Objective  To evaluate the effectiveness of medication therapy management (MTM) in patients with coronary heart disease (CHD) receiving home care.

Methods  A retrospective analysis was conducted on the data of CHD patients in the Department of Cardiology, The First Affiliated Hospital of Wenzhou Medical University from June 2023 to June 2024. According to different pharmaceutical service methods, patients were divided into a control group (receiving routine guidance) and a MTM group (adding MTM pharmaceutical services on the basis of routine medical care). The quality of life (SAQ score), medication adherence (MMAS-8 score), left ventricular function parameters (LVESD, and LVEDD, LVEF), serum NT pro BNP levels (NT-proBNP), major adverse cardiac events (MACE), and readmission were observed.

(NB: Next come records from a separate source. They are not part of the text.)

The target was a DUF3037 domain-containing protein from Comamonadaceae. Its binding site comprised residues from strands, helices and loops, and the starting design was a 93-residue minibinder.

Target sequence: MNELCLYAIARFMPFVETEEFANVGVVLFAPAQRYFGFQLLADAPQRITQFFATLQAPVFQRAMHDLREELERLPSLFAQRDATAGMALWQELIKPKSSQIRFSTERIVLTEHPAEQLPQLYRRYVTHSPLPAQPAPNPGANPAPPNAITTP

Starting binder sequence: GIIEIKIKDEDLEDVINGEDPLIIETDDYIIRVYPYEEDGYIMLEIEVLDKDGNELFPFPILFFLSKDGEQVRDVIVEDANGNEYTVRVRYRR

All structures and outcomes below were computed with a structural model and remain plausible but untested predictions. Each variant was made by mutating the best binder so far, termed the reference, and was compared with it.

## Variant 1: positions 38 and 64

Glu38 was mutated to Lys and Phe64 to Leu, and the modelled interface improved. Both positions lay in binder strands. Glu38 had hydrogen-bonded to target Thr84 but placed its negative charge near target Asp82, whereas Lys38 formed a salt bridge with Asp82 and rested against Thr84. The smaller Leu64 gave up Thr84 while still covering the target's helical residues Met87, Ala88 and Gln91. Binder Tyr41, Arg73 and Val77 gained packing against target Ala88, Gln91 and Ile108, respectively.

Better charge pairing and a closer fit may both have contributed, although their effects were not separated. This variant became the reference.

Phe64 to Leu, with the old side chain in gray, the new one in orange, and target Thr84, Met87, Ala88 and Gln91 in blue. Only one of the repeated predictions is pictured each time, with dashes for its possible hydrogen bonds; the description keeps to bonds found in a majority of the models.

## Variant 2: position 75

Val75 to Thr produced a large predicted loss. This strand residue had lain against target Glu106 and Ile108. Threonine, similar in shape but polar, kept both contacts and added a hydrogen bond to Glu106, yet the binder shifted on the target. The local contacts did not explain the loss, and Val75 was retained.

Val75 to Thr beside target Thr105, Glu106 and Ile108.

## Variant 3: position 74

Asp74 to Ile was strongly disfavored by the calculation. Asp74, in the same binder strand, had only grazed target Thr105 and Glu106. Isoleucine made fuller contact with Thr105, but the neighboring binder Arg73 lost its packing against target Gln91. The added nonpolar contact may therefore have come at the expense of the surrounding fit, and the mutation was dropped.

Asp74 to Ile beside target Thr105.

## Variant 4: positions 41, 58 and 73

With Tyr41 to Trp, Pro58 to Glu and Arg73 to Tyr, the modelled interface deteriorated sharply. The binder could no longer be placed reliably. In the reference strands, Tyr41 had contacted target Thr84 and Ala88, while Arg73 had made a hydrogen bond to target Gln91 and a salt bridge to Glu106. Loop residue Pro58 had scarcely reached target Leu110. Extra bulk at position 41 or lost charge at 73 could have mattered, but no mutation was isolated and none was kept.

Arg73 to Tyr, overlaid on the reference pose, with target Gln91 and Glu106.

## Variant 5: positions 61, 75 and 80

Results  A total of 200 patients with CHD were included in the study, with 109 in the control group and 91 in the MTM group. After 3 months of intervention, the scores of various dimensions of the SAQ scale, MMAS-8 score, and LVEF level in the MTM group were significantly higher than those in the control group (P<0.05), and the proportion of high compliance increased significantly (P<0.05); The levels of LVESD, LVEDD, and NT-proBNP were significantly lower than those in the control group (P<0.05). The total incidence of MACE in the MTM group was lower than that in the control group (P<0.05), but the difference in readmission rate was not statistically significant (P>0.05).

Conclusion  MTM services significantly improve the quality of life, medication adherence, and cardiac function parameters in CHD patients, while reducing the incidence of MACE.